◆ What to work on ◆
Given the material below, output exactly the lines from the line with "Residues are numbered" to the line with "Step 1 is N104Y, and", both ends included, and no other lines.

◆ Provided material ◆

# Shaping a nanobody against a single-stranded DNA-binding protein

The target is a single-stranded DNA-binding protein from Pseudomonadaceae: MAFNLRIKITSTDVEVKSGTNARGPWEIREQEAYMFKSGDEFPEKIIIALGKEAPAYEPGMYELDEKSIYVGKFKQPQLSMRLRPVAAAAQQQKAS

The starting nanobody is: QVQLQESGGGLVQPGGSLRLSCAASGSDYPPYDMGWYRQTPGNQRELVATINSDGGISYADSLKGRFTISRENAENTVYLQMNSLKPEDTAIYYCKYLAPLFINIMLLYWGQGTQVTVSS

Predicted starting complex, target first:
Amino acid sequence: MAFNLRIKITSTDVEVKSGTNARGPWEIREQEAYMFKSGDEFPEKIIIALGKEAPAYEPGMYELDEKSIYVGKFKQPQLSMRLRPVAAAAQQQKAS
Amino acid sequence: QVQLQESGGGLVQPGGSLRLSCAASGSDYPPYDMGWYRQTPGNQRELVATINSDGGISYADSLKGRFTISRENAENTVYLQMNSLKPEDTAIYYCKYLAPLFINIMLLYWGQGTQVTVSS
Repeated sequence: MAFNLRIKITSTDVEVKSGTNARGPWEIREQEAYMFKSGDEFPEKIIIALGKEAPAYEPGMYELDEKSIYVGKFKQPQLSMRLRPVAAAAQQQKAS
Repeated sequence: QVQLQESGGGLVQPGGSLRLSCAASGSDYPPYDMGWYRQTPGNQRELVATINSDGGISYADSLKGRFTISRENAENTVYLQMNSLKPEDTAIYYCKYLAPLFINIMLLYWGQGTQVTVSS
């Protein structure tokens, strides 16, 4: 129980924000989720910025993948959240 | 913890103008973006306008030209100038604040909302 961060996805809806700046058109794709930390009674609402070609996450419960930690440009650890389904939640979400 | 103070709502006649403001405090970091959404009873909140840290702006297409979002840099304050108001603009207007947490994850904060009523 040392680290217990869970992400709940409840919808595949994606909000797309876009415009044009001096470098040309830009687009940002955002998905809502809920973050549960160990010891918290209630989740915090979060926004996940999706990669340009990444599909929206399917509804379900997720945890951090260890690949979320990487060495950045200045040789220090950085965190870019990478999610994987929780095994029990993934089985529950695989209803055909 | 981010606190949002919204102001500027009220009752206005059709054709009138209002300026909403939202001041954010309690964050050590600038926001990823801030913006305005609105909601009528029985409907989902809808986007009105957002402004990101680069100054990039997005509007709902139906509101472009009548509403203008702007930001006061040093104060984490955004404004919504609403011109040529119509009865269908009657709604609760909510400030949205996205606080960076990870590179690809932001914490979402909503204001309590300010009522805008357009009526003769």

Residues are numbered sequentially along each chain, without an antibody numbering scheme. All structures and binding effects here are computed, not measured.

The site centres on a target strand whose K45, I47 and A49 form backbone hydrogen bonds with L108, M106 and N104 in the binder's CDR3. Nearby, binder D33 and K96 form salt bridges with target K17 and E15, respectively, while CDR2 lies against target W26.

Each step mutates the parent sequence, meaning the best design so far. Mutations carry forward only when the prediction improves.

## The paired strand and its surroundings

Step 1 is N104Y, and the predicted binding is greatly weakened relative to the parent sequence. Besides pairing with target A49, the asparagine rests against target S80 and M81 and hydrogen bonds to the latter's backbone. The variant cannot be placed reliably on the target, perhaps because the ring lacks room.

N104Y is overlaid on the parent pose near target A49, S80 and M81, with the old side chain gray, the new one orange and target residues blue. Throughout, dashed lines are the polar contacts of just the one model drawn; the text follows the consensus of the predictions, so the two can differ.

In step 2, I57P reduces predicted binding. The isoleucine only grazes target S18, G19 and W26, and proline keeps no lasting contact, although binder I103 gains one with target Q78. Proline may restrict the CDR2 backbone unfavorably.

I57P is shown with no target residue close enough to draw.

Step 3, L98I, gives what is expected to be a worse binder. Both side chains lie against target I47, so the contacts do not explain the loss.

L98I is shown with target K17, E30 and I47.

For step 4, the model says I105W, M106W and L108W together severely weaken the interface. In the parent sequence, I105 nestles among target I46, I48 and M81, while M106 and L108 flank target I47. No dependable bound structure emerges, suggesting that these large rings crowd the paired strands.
* * *
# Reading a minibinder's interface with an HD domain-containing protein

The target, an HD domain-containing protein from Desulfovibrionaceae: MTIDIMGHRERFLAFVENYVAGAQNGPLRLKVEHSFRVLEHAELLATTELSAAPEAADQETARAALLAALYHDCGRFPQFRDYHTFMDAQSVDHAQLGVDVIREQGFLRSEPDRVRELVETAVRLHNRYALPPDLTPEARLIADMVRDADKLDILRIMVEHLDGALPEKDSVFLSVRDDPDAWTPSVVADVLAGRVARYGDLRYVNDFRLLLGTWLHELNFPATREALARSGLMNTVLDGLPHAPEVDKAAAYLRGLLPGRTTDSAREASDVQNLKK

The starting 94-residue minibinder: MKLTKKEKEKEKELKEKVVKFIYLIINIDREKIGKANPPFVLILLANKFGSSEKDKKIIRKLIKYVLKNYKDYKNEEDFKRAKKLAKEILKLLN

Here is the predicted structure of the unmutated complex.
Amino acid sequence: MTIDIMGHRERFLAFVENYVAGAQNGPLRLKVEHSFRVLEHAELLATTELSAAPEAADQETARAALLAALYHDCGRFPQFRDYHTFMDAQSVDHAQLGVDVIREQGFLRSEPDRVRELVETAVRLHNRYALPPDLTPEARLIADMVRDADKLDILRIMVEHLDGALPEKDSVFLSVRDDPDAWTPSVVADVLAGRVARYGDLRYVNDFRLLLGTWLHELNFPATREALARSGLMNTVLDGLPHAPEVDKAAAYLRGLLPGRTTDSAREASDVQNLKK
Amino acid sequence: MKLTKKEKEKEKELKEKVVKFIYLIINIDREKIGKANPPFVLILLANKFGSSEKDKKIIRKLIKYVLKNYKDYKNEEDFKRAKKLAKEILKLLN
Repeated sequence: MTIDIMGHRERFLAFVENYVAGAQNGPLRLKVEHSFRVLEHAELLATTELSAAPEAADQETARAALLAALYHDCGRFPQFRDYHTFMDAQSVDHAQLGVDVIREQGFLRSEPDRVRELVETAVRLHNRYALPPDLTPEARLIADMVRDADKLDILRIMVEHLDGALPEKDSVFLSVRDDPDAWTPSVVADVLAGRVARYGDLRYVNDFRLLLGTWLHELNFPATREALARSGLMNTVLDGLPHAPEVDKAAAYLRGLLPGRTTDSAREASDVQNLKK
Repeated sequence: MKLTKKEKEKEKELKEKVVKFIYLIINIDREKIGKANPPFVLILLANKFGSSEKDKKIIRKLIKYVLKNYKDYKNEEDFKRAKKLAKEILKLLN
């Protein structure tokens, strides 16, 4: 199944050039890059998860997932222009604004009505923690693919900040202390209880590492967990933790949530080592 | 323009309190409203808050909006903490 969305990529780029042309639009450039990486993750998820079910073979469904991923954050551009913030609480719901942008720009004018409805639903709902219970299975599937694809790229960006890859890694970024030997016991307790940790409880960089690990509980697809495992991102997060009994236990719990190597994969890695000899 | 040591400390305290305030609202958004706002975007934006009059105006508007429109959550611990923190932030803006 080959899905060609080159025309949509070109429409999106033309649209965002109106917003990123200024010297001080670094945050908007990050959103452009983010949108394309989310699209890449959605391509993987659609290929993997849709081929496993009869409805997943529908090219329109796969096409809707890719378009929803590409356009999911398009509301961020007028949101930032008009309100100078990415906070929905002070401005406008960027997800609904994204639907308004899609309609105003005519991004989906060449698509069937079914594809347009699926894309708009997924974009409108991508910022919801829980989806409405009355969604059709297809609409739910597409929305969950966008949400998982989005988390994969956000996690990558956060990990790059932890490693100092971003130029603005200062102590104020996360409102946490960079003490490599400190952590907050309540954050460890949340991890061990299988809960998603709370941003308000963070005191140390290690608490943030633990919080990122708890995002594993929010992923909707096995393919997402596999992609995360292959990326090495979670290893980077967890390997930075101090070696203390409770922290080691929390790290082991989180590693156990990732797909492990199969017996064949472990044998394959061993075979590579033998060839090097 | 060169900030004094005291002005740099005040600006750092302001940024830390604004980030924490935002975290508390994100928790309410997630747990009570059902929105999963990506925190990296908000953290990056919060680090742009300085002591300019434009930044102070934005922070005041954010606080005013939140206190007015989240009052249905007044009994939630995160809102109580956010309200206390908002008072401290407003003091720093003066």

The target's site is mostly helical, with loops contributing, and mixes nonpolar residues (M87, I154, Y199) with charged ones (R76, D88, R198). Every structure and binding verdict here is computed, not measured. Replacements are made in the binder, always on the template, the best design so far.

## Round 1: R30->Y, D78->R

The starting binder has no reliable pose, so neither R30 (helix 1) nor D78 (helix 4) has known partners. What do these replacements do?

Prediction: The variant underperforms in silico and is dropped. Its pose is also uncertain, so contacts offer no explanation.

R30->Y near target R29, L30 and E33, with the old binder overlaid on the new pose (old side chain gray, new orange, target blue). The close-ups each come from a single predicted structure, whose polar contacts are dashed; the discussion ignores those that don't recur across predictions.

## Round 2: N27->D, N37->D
* * *
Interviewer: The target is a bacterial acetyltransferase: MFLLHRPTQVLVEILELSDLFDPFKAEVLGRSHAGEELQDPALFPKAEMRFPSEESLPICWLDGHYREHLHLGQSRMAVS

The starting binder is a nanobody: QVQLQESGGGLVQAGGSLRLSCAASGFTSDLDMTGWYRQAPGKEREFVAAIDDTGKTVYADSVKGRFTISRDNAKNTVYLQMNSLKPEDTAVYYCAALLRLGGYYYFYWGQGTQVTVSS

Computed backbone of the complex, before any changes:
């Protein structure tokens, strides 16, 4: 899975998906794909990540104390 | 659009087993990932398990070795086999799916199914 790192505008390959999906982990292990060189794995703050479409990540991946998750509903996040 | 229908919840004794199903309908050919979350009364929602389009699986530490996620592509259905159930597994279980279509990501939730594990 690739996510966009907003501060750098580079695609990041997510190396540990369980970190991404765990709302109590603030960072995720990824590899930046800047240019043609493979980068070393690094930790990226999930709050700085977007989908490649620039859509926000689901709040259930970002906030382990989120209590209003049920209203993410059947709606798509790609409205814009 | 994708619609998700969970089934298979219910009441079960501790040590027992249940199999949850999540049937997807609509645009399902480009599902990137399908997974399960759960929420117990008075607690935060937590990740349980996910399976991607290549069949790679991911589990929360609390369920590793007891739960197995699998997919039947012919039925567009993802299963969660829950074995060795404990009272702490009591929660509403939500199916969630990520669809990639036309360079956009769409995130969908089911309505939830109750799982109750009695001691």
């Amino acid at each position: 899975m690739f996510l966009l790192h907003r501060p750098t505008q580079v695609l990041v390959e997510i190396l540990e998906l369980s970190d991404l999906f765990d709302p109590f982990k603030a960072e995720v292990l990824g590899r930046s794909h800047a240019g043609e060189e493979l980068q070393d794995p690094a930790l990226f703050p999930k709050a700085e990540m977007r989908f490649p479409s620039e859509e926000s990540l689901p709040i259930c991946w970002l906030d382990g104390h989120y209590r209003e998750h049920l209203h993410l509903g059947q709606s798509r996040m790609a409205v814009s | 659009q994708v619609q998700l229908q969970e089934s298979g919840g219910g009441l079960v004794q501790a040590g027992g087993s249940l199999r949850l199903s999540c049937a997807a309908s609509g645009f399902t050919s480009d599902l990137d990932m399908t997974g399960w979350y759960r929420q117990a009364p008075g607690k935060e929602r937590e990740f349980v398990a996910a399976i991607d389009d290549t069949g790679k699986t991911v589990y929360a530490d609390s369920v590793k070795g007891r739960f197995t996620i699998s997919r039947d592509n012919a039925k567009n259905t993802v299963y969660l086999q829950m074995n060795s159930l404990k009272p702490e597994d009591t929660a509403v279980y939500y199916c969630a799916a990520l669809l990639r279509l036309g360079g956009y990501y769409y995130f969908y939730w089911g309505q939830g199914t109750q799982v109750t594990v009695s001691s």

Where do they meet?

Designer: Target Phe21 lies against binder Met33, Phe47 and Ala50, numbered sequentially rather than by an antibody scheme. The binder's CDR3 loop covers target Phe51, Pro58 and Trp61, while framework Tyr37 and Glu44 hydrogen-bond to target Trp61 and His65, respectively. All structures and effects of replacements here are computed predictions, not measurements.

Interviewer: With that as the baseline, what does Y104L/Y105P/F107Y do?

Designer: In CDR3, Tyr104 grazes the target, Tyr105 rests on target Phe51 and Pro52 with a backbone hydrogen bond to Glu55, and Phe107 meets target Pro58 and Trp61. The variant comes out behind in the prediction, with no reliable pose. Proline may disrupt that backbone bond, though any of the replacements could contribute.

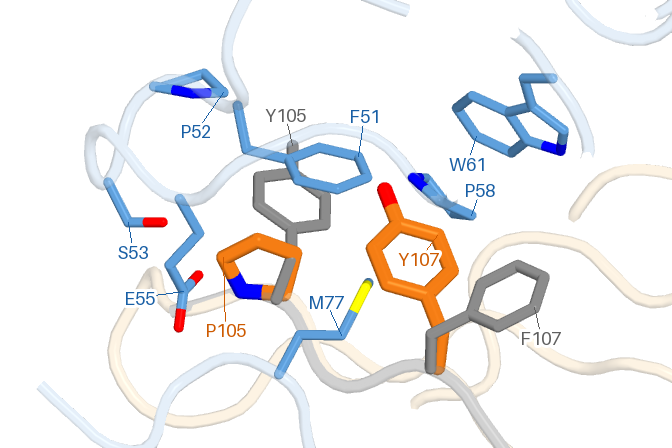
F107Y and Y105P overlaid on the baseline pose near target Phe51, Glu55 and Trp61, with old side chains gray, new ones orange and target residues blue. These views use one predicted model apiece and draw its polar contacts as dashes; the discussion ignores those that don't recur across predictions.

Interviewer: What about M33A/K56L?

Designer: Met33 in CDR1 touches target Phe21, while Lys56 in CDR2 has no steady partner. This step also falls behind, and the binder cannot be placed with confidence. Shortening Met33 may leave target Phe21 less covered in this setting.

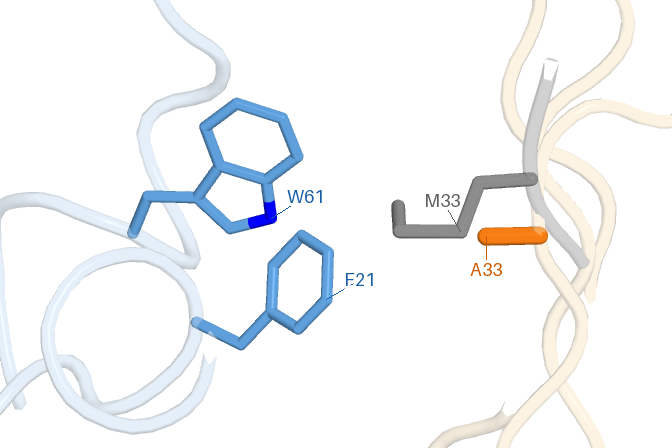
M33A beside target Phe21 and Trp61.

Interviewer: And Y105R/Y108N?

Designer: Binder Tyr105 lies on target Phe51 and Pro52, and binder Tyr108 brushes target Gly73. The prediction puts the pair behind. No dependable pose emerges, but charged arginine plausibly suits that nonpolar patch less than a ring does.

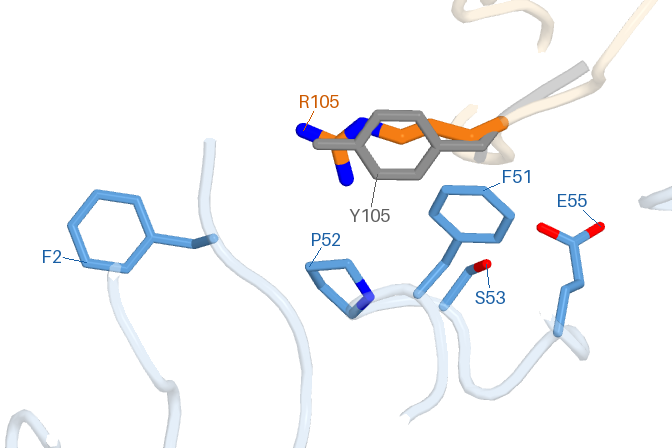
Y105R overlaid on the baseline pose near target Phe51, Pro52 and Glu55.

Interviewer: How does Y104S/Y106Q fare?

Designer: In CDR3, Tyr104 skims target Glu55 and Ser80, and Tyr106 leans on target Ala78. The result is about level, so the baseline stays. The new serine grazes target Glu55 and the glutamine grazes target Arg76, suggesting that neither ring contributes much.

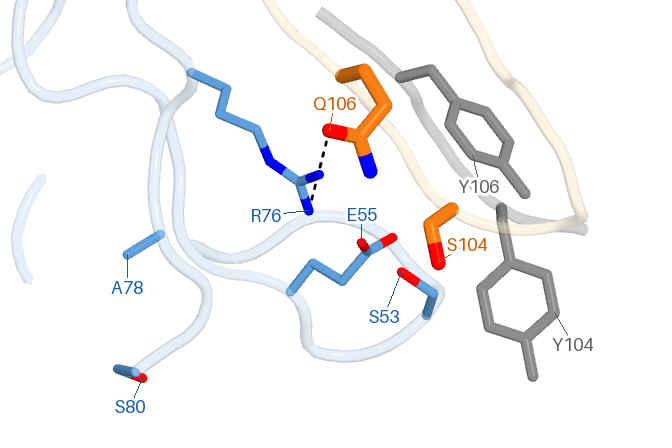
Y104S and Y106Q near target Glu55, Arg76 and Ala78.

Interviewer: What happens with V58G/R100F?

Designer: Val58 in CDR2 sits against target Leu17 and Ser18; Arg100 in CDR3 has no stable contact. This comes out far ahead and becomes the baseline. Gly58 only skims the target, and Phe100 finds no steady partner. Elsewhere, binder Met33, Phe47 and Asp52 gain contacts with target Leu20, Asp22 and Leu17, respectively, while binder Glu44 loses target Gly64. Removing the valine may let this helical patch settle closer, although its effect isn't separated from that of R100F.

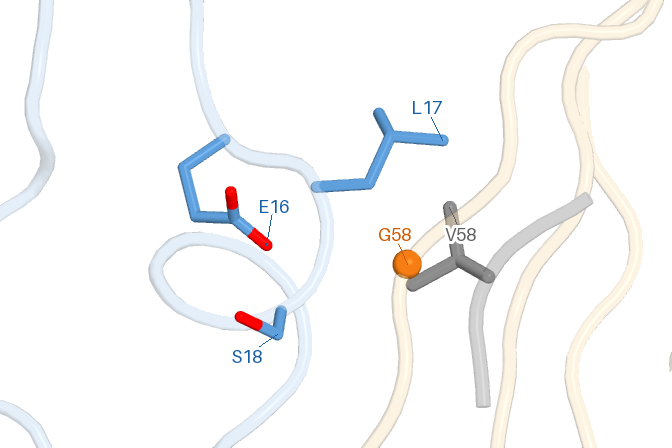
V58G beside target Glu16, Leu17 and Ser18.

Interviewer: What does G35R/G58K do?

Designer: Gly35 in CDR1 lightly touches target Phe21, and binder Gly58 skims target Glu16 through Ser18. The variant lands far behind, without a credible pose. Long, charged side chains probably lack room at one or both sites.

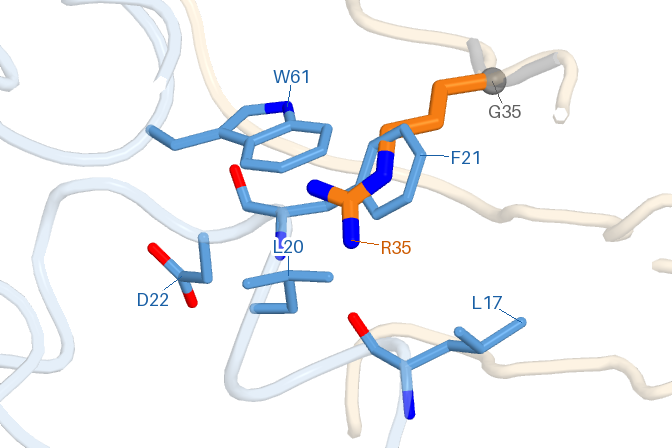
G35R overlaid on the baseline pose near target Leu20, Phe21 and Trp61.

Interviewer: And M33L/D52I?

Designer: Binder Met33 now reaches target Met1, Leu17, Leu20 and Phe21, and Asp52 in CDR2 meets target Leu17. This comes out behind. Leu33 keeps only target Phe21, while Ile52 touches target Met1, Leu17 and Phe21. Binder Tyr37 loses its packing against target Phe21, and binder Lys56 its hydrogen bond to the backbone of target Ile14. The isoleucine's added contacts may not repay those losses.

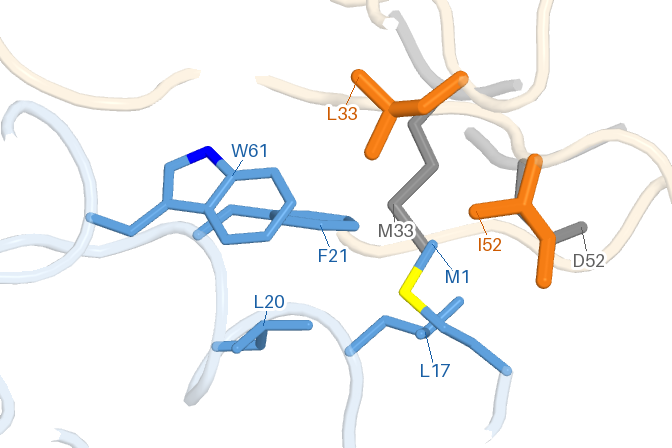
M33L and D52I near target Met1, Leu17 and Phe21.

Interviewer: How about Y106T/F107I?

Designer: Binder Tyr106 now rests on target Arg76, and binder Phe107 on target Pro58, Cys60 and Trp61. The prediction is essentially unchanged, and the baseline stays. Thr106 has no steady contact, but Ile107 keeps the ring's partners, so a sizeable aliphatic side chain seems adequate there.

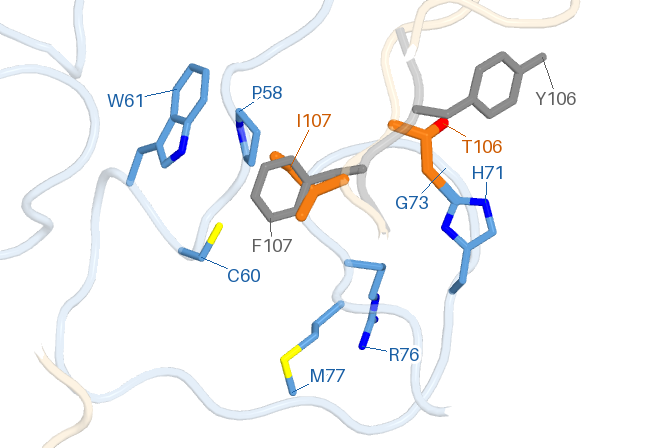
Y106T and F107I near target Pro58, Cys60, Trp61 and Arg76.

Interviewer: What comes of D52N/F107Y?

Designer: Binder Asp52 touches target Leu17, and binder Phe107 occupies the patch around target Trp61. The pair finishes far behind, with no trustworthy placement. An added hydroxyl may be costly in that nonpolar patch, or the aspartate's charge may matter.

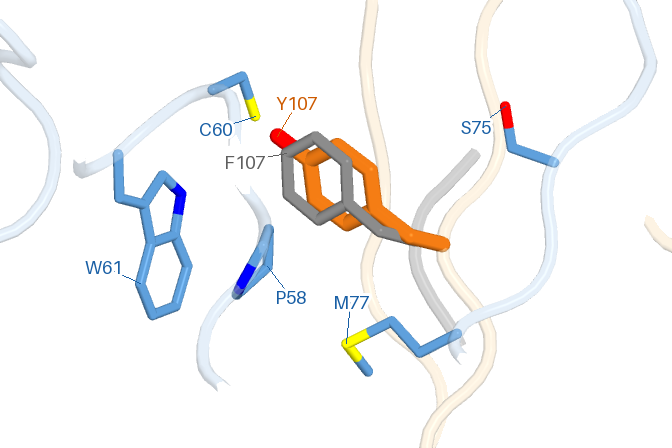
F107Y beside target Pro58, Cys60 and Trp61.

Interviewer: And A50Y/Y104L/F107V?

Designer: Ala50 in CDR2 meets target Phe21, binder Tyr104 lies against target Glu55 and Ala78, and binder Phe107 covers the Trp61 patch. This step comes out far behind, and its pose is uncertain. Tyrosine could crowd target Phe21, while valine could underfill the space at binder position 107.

◆ Exercise output ◆
Residues are numbered sequentially along each chain, without an antibody numbering scheme. All structures and binding effects here are computed, not measured.

The site centres on a target strand whose K45, I47 and A49 form backbone hydrogen bonds with L108, M106 and N104 in the binder's CDR3. Nearby, binder D33 and K96 form salt bridges with target K17 and E15, respectively, while CDR2 lies against target W26.

Each step mutates the parent sequence, meaning the best design so far. Mutations carry forward only when the prediction improves.

## The paired strand and its surroundings

Step 1 is N104Y, and the predicted binding is greatly weakened relative to the parent sequence. Besides pairing with target A49, the asparagine rests against target S80 and M81 and hydrogen bonds to the latter's backbone. The variant cannot be placed reliably on the target, perhaps because the ring lacks room.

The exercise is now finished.